Technology will also transform the electricity landscape as prices continue to fall and new technologies come online.
"Electricity generation, management and distribution are changing so fast that by the time you get to 2050, I think that we will be talking about technologies that today we just can't comprehend,'' Shaw says.
That still leaves the question of whether New Zealanders will accept big generation, such as wind, on the landscape.
"Historically around the world, people resist wind until it's built and then they embrace it,'' says Shaw, who was working for the Electricity Corporation when the first wind turbine was installed on Brooklyn Hill, in Wellington, in 1996. At the time of construction the turbine was vociferously opposed, but 20 years later when it was due for decommissioning "something like 90% of Wellingtonians said `Do not take down our wind turbine', and it had massive support!''.
Away from the electricity grid, New Zealand is rich in another largely carbon-neutral fuel that brings resilience to the system, wood fuel. Slash timber and sawdust are waste products of the forestry industry that perform well in direct radiant heating. Similar to electricity generation, wood chips or pellets made from slash and sawdust will burn in an efficient furnace at up to 80% efficiency.
The Government's plans to plant a billion carbon-sequestering trees is an energy opportunity for the country that is neither expensive nor complicated, says Grant Smith, who chairs the Bioenergy Association of New Zealand. Uses include industrial and commercial heating, and biofuels for storage and transport.

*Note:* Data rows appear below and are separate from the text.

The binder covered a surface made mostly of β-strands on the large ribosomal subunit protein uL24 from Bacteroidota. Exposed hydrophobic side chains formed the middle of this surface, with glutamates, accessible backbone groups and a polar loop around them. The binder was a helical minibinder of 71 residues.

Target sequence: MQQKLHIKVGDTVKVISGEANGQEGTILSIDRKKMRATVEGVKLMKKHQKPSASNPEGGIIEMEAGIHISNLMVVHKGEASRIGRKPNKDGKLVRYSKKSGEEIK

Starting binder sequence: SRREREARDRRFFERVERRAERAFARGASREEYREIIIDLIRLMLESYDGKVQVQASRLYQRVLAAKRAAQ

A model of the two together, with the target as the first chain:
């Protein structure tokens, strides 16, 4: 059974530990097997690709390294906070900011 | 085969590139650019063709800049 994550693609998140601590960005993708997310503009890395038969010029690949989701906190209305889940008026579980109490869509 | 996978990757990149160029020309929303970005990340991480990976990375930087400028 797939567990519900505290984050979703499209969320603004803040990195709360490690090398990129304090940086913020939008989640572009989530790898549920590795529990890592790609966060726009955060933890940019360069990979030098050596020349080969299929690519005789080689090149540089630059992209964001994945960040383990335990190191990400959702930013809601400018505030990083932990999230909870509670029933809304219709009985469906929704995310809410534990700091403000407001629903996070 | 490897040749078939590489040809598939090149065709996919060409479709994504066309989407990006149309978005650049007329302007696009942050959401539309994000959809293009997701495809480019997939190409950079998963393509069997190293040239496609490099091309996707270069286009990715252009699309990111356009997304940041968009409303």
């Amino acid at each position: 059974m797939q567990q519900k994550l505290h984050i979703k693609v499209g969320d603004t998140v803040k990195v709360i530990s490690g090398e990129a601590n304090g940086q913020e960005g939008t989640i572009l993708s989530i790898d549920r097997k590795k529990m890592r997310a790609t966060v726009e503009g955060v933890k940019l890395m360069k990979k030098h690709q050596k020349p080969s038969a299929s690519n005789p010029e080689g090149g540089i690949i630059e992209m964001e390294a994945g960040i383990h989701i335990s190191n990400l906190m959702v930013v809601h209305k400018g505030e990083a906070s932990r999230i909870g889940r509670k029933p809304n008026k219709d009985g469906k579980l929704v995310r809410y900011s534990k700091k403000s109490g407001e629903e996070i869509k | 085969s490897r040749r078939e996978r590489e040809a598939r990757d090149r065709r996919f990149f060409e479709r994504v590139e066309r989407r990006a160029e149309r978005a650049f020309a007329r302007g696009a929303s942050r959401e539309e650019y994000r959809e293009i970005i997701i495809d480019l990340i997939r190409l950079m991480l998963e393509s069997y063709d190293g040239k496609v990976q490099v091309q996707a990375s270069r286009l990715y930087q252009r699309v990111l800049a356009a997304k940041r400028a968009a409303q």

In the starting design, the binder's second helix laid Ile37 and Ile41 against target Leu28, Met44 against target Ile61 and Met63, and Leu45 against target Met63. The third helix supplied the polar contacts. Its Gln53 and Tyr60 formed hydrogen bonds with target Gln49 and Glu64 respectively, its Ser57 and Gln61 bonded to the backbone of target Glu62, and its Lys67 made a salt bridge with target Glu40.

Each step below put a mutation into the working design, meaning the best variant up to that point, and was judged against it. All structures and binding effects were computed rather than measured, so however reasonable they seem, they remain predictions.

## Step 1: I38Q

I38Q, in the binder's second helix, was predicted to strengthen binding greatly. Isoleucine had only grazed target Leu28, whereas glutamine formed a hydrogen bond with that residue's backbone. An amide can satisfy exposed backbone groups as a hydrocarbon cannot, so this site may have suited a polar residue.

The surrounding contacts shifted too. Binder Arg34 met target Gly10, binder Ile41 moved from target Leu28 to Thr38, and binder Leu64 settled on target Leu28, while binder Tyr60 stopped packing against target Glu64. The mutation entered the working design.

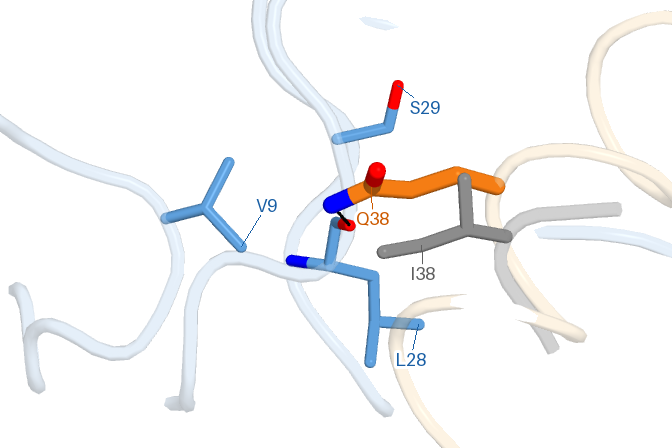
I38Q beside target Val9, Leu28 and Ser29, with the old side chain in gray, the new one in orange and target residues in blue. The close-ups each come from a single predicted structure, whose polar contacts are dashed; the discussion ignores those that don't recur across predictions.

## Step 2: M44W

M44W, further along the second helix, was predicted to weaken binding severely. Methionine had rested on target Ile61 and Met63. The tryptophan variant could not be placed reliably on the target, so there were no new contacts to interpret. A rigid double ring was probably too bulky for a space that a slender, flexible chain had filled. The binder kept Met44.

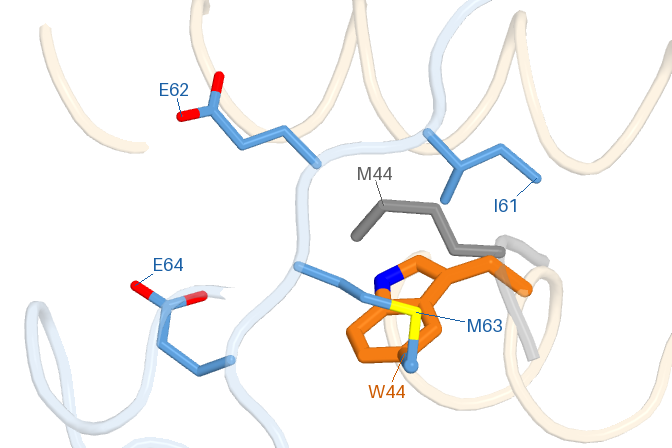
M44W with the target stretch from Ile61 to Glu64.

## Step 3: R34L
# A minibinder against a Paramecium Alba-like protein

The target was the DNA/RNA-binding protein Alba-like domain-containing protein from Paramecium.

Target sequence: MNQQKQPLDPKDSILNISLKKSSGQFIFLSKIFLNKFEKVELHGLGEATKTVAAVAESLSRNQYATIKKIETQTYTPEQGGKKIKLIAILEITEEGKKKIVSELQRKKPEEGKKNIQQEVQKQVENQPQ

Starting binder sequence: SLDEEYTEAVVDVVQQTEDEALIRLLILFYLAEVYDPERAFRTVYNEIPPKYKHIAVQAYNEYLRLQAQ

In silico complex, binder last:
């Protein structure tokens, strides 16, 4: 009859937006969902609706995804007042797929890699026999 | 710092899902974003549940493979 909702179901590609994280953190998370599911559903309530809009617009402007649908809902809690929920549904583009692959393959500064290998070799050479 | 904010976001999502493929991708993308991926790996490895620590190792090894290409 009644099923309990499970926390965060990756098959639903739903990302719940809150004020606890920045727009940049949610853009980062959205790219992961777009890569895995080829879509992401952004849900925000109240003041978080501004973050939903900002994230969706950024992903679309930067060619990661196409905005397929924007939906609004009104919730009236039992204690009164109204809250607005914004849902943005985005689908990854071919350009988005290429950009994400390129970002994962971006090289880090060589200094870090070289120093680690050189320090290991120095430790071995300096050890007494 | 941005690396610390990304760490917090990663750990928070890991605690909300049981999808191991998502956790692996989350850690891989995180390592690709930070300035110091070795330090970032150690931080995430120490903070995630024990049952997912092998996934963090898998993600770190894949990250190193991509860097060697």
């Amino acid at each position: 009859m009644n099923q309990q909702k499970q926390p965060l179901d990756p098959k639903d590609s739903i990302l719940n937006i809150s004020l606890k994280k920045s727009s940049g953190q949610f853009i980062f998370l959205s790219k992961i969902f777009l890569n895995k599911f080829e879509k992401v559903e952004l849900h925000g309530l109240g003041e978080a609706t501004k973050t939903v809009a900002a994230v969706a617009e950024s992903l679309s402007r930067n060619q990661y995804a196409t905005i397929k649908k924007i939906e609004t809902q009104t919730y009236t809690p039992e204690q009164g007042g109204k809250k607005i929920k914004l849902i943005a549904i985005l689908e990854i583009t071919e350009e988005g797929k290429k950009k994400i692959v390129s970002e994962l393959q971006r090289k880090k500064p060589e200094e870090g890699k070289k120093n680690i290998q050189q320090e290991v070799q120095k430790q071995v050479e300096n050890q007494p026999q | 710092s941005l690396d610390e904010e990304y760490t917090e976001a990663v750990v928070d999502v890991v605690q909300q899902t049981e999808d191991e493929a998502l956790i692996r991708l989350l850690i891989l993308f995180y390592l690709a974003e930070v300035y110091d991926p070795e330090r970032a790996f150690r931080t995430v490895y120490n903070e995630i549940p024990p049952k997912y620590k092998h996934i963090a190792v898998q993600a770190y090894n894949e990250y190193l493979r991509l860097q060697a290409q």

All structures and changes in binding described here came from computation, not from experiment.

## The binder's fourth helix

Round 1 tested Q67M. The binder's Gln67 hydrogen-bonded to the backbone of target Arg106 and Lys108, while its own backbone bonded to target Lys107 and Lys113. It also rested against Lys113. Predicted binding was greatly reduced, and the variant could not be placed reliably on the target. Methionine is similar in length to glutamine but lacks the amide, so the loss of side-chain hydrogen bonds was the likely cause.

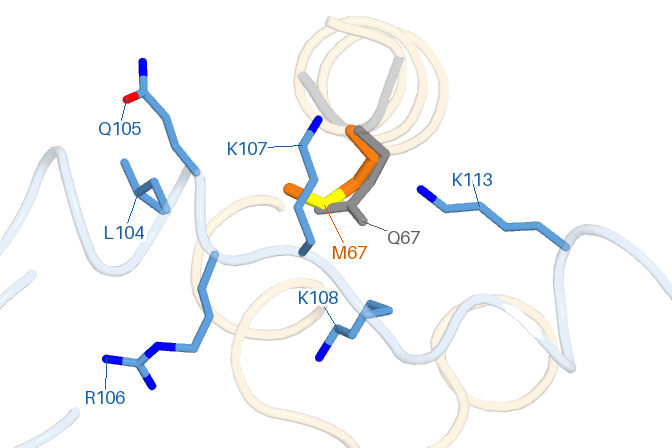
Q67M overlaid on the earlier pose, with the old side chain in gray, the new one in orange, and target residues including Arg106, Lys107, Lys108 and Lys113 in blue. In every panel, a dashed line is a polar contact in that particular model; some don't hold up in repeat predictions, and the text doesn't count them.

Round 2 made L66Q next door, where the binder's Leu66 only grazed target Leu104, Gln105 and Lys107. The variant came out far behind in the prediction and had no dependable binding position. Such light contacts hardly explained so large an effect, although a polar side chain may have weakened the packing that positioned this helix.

Diversity builds resilience and a balance of some wood energy, at least for heating, could keep schools warm should the electricity ever go off.
It's certain to be a part of a 100% renewable energy future.
At Waitati School, the children are well on their way to this new energy future as they learn how to get the most from their solar panels.
"The benefits already for us are great as far as learning around power usage and energy use,'' Honeywill says. "They are far more vigilant about leaving lights on, about leaving TVs on in breaks when they are not there. We are setting up a culture in the school of regularly reducing our energy.''
Renewable electricity options for a stable grid
Renewable energy sources such as hydro-electric, solar and wind fluctuate in their output. Solutions include a combination of:
• Use of smart grid technology, i.e., ‘‘an electricity network that can intelligently integrate the actions of all users and equipment connected to it’’.
• Smaller-scale renewable energy developments embedded in local smart grids.
• Using electric cars batteries as ‘‘mobile storage’’ integrated with smart grids.
• Geothermal energy can be increased over fairly short periods.
• Overbuild the renewable capacity, such as wind generation.
• Pumped hydro-electric storage. When electricity is in excess, water is pumped uphill to use as hydro-electric energy when it is needed.